*** Opening Data shown ***

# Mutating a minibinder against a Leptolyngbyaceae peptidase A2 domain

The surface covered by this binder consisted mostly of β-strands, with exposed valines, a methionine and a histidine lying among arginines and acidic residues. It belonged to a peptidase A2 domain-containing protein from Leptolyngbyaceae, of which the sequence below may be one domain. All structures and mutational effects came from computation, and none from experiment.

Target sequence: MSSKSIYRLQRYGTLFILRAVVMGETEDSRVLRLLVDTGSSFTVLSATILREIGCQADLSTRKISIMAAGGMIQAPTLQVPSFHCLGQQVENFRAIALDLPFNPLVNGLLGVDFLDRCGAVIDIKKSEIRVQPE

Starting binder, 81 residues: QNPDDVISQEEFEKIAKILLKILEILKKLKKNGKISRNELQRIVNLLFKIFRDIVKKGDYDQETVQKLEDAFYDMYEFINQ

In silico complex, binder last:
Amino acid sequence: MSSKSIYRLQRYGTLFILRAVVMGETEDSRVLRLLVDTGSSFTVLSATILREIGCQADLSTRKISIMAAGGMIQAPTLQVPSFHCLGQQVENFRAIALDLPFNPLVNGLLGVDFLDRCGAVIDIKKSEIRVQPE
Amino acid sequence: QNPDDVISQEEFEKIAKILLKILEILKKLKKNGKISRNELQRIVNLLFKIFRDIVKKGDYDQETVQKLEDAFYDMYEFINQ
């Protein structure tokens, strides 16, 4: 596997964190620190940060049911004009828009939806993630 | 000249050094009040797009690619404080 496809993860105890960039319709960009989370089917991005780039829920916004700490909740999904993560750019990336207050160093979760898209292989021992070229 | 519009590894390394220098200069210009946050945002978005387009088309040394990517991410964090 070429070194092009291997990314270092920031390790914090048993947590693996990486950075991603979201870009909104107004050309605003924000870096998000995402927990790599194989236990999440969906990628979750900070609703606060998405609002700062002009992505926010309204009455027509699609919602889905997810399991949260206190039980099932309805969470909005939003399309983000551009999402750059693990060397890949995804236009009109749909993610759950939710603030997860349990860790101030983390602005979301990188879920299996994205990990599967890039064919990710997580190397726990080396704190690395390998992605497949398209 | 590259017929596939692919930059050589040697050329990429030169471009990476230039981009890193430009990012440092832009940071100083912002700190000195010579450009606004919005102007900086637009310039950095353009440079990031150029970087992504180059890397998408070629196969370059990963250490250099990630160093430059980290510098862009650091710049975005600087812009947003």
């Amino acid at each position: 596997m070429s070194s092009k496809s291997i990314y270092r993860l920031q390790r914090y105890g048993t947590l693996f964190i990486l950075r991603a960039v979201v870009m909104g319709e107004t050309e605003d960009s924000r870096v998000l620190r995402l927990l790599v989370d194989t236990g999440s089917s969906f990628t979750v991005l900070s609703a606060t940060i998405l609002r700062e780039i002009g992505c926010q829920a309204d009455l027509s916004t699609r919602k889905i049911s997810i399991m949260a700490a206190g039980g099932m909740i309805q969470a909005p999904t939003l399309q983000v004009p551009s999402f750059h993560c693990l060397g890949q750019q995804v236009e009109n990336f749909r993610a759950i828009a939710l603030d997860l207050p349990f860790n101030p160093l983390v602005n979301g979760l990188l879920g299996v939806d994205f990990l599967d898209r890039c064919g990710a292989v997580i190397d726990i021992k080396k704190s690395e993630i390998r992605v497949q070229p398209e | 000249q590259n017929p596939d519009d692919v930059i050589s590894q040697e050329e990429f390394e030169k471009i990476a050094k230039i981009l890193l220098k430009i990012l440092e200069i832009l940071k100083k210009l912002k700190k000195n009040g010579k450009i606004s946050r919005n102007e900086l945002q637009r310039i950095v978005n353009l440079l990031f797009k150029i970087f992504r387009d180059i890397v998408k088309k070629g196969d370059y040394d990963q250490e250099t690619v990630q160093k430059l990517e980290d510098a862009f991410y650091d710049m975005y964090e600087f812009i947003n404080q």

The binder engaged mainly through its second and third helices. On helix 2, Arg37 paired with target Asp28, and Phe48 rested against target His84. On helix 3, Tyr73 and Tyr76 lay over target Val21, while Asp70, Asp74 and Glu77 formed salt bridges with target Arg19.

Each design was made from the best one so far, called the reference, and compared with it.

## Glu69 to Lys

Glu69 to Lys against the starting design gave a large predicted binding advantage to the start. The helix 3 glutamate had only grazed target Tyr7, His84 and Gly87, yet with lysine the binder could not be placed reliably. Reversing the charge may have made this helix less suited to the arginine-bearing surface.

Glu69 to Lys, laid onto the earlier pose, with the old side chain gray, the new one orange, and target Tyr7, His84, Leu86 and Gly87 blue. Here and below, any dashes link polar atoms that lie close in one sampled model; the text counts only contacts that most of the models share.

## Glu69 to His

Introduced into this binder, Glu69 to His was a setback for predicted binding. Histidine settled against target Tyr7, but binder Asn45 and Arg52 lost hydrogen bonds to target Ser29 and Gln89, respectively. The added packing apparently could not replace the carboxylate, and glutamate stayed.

*** Closing Data shown ***

## Work order
Reproduce every line of the material above exactly.

## Worked solution
# Mutating a minibinder against a Leptolyngbyaceae peptidase A2 domain

The surface covered by this binder consisted mostly of β-strands, with exposed valines, a methionine and a histidine lying among arginines and acidic residues. It belonged to a peptidase A2 domain-containing protein from Leptolyngbyaceae, of which the sequence below may be one domain. All structures and mutational effects came from computation, and none from experiment.

Target sequence: MSSKSIYRLQRYGTLFILRAVVMGETEDSRVLRLLVDTGSSFTVLSATILREIGCQADLSTRKISIMAAGGMIQAPTLQVPSFHCLGQQVENFRAIALDLPFNPLVNGLLGVDFLDRCGAVIDIKKSEIRVQPE

Starting binder, 81 residues: QNPDDVISQEEFEKIAKILLKILEILKKLKKNGKISRNELQRIVNLLFKIFRDIVKKGDYDQETVQKLEDAFYDMYEFINQ

In silico complex, binder last:
Amino acid sequence: MSSKSIYRLQRYGTLFILRAVVMGETEDSRVLRLLVDTGSSFTVLSATILREIGCQADLSTRKISIMAAGGMIQAPTLQVPSFHCLGQQVENFRAIALDLPFNPLVNGLLGVDFLDRCGAVIDIKKSEIRVQPE
Amino acid sequence: QNPDDVISQEEFEKIAKILLKILEILKKLKKNGKISRNELQRIVNLLFKIFRDIVKKGDYDQETVQKLEDAFYDMYEFINQ
């Protein structure tokens, strides 16, 4: 596997964190620190940060049911004009828009939806993630 | 000249050094009040797009690619404080 496809993860105890960039319709960009989370089917991005780039829920916004700490909740999904993560750019990336207050160093979760898209292989021992070229 | 519009590894390394220098200069210009946050945002978005387009088309040394990517991410964090 070429070194092009291997990314270092920031390790914090048993947590693996990486950075991603979201870009909104107004050309605003924000870096998000995402927990790599194989236990999440969906990628979750900070609703606060998405609002700062002009992505926010309204009455027509699609919602889905997810399991949260206190039980099932309805969470909005939003399309983000551009999402750059693990060397890949995804236009009109749909993610759950939710603030997860349990860790101030983390602005979301990188879920299996994205990990599967890039064919990710997580190397726990080396704190690395390998992605497949398209 | 590259017929596939692919930059050589040697050329990429030169471009990476230039981009890193430009990012440092832009940071100083912002700190000195010579450009606004919005102007900086637009310039950095353009440079990031150029970087992504180059890397998408070629196969370059990963250490250099990630160093430059980290510098862009650091710049975005600087812009947003």
């Amino acid at each position: 596997m070429s070194s092009k496809s291997i990314y270092r993860l920031q390790r914090y105890g048993t947590l693996f964190i990486l950075r991603a960039v979201v870009m909104g319709e107004t050309e605003d960009s924000r870096v998000l620190r995402l927990l790599v989370d194989t236990g999440s089917s969906f990628t979750v991005l900070s609703a606060t940060i998405l609002r700062e780039i002009g992505c926010q829920a309204d009455l027509s916004t699609r919602k889905i049911s997810i399991m949260a700490a206190g039980g099932m909740i309805q969470a909005p999904t939003l399309q983000v004009p551009s999402f750059h993560c693990l060397g890949q750019q995804v236009e009109n990336f749909r993610a759950i828009a939710l603030d997860l207050p349990f860790n101030p160093l983390v602005n979301g979760l990188l879920g299996v939806d994205f990990l599967d898209r890039c064919g990710a292989v997580i190397d726990i021992k080396k704190s690395e993630i390998r992605v497949q070229p398209e | 000249q590259n017929p596939d519009d692919v930059i050589s590894q040697e050329e990429f390394e030169k471009i990476a050094k230039i981009l890193l220098k430009i990012l440092e200069i832009l940071k100083k210009l912002k700190k000195n009040g010579k450009i606004s946050r919005n102007e900086l945002q637009r310039i950095v978005n353009l440079l990031f797009k150029i970087f992504r387009d180059i890397v998408k088309k070629g196969d370059y040394d990963q250490e250099t690619v990630q160093k430059l990517e980290d510098a862009f991410y650091d710049m975005y964090e600087f812009i947003n404080q």

The binder engaged mainly through its second and third helices. On helix 2, Arg37 paired with target Asp28, and Phe48 rested against target His84. On helix 3, Tyr73 and Tyr76 lay over target Val21, while Asp70, Asp74 and Glu77 formed salt bridges with target Arg19.

Each design was made from the best one so far, called the reference, and compared with it.

## Glu69 to Lys

Glu69 to Lys against the starting design gave a large predicted binding advantage to the start. The helix 3 glutamate had only grazed target Tyr7, His84 and Gly87, yet with lysine the binder could not be placed reliably. Reversing the charge may have made this helix less suited to the arginine-bearing surface.

Glu69 to Lys, laid onto the earlier pose, with the old side chain gray, the new one orange, and target Tyr7, His84, Leu86 and Gly87 blue. Here and below, any dashes link polar atoms that lie close in one sampled model; the text counts only contacts that most of the models share.

## Glu69 to His

Introduced into this binder, Glu69 to His was a setback for predicted binding. Histidine settled against target Tyr7, but binder Asn45 and Arg52 lost hydrogen bonds to target Ser29 and Gln89, respectively. The added packing apparently could not replace the carboxylate, and glutamate stayed.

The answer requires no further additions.